Stored records:
Start of Block

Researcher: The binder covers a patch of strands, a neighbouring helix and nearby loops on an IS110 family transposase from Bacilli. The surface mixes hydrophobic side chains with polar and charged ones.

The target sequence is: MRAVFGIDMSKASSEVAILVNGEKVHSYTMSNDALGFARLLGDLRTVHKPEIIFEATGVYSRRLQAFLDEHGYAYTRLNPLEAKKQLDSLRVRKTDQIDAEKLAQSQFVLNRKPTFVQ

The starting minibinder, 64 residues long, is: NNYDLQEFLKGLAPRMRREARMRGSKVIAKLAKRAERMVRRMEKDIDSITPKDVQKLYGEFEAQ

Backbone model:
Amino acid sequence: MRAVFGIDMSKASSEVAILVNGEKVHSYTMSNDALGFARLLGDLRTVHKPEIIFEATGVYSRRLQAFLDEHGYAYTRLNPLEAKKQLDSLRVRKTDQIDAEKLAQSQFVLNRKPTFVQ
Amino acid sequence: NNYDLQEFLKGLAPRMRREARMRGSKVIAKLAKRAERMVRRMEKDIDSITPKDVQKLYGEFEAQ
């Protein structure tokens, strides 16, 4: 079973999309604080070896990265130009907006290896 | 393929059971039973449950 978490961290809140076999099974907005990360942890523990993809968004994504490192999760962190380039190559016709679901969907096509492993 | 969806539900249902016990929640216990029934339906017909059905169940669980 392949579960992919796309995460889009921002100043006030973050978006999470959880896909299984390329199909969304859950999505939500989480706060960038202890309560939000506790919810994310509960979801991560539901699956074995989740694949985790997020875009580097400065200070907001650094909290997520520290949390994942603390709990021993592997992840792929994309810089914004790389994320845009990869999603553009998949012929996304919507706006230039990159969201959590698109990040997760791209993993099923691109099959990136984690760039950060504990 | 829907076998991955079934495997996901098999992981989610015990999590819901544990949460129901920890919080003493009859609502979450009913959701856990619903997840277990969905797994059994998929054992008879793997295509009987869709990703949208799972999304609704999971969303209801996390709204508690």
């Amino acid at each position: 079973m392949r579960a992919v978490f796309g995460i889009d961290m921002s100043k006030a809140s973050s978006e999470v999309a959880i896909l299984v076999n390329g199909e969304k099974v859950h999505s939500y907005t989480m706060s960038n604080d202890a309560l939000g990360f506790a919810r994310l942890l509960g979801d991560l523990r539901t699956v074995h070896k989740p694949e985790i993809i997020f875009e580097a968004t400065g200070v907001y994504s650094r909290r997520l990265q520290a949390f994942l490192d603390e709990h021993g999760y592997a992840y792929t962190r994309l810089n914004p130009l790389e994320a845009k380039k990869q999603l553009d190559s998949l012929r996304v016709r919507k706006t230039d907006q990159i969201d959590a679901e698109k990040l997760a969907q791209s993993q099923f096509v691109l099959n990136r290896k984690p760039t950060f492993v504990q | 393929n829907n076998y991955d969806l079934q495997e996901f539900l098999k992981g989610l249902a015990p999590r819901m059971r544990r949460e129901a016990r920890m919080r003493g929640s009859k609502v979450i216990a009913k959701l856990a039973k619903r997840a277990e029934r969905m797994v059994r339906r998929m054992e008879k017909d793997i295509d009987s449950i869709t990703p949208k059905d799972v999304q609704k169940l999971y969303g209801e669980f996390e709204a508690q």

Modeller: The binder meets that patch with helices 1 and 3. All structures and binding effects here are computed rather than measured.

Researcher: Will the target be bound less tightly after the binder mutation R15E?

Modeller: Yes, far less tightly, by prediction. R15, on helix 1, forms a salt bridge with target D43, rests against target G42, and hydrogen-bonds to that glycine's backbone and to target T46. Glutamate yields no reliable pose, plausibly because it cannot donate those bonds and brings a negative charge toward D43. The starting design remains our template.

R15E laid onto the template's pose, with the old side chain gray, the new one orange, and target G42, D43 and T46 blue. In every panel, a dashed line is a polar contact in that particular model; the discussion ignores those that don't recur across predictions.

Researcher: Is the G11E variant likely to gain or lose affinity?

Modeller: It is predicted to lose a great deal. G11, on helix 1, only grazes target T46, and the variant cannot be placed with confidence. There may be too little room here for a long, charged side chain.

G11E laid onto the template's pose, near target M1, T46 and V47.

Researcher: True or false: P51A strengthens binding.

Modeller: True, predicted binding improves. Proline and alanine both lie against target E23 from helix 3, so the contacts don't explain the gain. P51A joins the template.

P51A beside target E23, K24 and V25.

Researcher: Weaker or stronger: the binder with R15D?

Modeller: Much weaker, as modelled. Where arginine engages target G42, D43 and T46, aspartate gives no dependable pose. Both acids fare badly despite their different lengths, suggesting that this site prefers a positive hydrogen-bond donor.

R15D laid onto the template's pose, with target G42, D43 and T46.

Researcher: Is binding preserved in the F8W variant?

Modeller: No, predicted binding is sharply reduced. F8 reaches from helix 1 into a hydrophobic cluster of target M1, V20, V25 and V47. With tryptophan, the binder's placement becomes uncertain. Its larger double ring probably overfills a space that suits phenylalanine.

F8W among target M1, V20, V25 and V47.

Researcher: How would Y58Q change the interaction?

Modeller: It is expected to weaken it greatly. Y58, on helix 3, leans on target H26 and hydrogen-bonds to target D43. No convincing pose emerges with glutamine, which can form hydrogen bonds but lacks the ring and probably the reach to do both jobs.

End of Block

*Task objective:* Write out word for word every line from the one containing "Researcher: Is binding" through the last line of the data, and no other line.

*Result of the exercise:*
Researcher: Is binding preserved in the F8W variant?

Modeller: No, predicted binding is sharply reduced. F8 reaches from helix 1 into a hydrophobic cluster of target M1, V20, V25 and V47. With tryptophan, the binder's placement becomes uncertain. Its larger double ring probably overfills a space that suits phenylalanine.

F8W among target M1, V20, V25 and V47.

Researcher: How would Y58Q change the interaction?

Modeller: It is expected to weaken it greatly. Y58, on helix 3, leans on target H26 and hydrogen-bonds to target D43. No convincing pose emerges with glutamine, which can form hydrogen bonds but lacks the ring and probably the reach to do both jobs.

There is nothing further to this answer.